The future of GWASs will have old and new challenges. With ever larger studies, the new loci identified will typically individually have smaller effect sizes (e.g., less than 0.5 mm for a trait such as height and an odds ratio of 1.01 for common disease) or, for rare variants, will be at very low frequency.138 For disorders with population prevalence of the order of 0.1%, discovery will still be limited by experimental sample size, given that it will take many years to accumulate sample sizes of 100,000 cases or more. One challenge is how such loci can be fine-mapped or studied for mechanism. Upscaling of technology, either through interfacing with sequenced-based -omic data or through upscaling by experimental perturbations (e.g., multiple-locus or genome-wide CRISPR) are likely to be key to overcoming the challenges of small effect size. What is likely to change in the near future is that GWASs by SNP arrays will be gradually replaced by GWASs by WGS, particularly for quantitative traits and very common diseases. Nonetheless, given a finite budget, larger sample sizes that are phenotypically more informative and genotyped on a SNP chip remain a powerful strategy for maximizing discovery. Fifteen years ago, genotyping technology was the limiting step to discovery, but now discovery is limited by phenotypic descriptors that could link with genetic data to allow disease stratification that might be more aligned with treatments. Furthermore, the emphasis in research will need to shift from gene discovery to translation into biological understanding and patient-focused outcomes, such as better diagnostic tests and novel treatments.
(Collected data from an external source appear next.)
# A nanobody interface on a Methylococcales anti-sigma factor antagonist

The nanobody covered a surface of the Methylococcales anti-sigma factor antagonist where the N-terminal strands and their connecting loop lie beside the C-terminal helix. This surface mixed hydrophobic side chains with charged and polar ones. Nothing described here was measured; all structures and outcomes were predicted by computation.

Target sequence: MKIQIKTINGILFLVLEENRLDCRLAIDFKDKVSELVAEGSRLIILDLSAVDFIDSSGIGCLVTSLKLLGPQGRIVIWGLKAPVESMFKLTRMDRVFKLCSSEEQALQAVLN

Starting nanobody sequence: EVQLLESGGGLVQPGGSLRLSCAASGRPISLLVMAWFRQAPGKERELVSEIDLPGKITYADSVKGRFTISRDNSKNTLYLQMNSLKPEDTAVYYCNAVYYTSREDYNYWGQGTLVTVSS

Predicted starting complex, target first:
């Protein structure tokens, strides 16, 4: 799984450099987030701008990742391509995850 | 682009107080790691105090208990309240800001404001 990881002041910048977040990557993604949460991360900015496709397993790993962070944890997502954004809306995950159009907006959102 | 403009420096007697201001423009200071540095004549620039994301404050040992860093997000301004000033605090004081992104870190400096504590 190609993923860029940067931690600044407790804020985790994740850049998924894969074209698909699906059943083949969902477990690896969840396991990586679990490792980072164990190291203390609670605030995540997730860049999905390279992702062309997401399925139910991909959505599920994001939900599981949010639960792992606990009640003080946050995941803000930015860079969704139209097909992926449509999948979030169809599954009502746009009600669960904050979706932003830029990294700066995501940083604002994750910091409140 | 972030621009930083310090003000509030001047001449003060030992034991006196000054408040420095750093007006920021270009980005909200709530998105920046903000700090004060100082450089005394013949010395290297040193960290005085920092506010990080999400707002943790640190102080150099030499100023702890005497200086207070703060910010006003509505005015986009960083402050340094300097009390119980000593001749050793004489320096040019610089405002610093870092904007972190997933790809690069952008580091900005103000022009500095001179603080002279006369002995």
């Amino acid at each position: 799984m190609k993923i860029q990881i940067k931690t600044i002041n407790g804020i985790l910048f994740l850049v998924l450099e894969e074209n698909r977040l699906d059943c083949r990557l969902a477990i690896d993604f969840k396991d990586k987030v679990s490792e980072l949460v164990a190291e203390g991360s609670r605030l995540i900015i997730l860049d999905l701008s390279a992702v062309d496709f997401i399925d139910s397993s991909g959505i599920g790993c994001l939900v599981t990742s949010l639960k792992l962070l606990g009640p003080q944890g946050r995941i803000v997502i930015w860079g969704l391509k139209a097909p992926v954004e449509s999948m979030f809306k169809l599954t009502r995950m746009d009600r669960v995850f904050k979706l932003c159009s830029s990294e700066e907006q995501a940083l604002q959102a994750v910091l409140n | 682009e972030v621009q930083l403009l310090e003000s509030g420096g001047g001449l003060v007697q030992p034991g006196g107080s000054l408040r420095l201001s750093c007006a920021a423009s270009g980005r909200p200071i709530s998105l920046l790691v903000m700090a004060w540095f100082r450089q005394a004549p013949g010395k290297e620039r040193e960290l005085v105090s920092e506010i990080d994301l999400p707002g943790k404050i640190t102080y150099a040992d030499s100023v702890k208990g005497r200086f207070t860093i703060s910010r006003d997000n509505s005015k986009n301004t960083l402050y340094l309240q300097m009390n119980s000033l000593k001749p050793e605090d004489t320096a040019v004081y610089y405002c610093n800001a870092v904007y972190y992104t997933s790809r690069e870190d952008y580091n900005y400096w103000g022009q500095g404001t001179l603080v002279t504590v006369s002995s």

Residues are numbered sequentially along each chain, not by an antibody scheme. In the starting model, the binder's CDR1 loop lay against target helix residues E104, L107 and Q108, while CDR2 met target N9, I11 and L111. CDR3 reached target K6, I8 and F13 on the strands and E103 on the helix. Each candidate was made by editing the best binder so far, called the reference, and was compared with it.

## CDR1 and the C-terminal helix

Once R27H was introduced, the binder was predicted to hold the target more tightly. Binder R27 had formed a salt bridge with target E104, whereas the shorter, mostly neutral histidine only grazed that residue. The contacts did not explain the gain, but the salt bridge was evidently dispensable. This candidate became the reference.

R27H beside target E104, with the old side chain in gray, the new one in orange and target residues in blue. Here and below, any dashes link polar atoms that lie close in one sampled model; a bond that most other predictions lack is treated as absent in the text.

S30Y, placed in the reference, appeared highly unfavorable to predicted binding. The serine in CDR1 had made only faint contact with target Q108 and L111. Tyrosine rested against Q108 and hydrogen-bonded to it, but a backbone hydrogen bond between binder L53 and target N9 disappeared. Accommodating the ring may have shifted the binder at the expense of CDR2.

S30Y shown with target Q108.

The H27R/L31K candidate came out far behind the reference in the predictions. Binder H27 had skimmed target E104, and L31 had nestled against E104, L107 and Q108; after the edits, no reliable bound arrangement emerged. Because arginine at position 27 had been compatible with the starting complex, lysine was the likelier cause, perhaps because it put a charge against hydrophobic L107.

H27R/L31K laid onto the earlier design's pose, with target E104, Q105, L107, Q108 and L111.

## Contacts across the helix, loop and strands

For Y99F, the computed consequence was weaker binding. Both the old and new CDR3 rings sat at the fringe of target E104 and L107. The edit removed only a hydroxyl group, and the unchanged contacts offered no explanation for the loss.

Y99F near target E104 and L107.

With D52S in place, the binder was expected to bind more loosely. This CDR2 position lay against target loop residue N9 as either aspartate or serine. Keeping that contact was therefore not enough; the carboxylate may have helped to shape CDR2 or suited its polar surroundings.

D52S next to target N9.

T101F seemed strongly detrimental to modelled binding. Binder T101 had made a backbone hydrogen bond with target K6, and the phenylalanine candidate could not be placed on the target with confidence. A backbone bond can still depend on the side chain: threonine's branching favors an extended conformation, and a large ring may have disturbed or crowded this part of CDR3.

In conclusion, the experimental design of GWASs has led to a remarkable range of discoveries in human genetics over the last decade. It has delivered on its original aim of detecting associations between common DNA variants and human disease and disorders. It has led to a better understanding of the genetic architecture of complex traits and therefore of past natural selection on traits associated with fitness. It has led to the discovery of variants, genes, and biological pathways that play a role in specific diseases and disorders. It has led to new discoveries in disease epidemiology and to the discovery or repurposing of candidate therapeutics. As foreshadowed in 2007, it has indeed been a case of drinking from the fire hose.144 For the future, the combination of whole-genome surveys of genetic variation and detailed phenotypic and -omics data on millions of individuals will be a treasure trove for making new fundamental discoveries in human genetics. Some of those discoveries will be wholly unexpected, and others will detect or unravel biological mechanisms. Disease-specific discoveries will continue to spur the development and trials of new therapeutics, the understanding of pathways from sequence to consequence, and for some diseases, prevention or early intervention. In 10 years from now, genomic “personalized” or “precision” medicine is likely to be widespread and will include some applications to common diseases either directly through risk stratification for targeted prevention or intervention strategies or indirectly through new treatments where GWAS results provide the first step in the discovery pipeline. The experimental design of GWASs, which started as a theoretical exercise more than 20 years ago,145 has matured and delivered.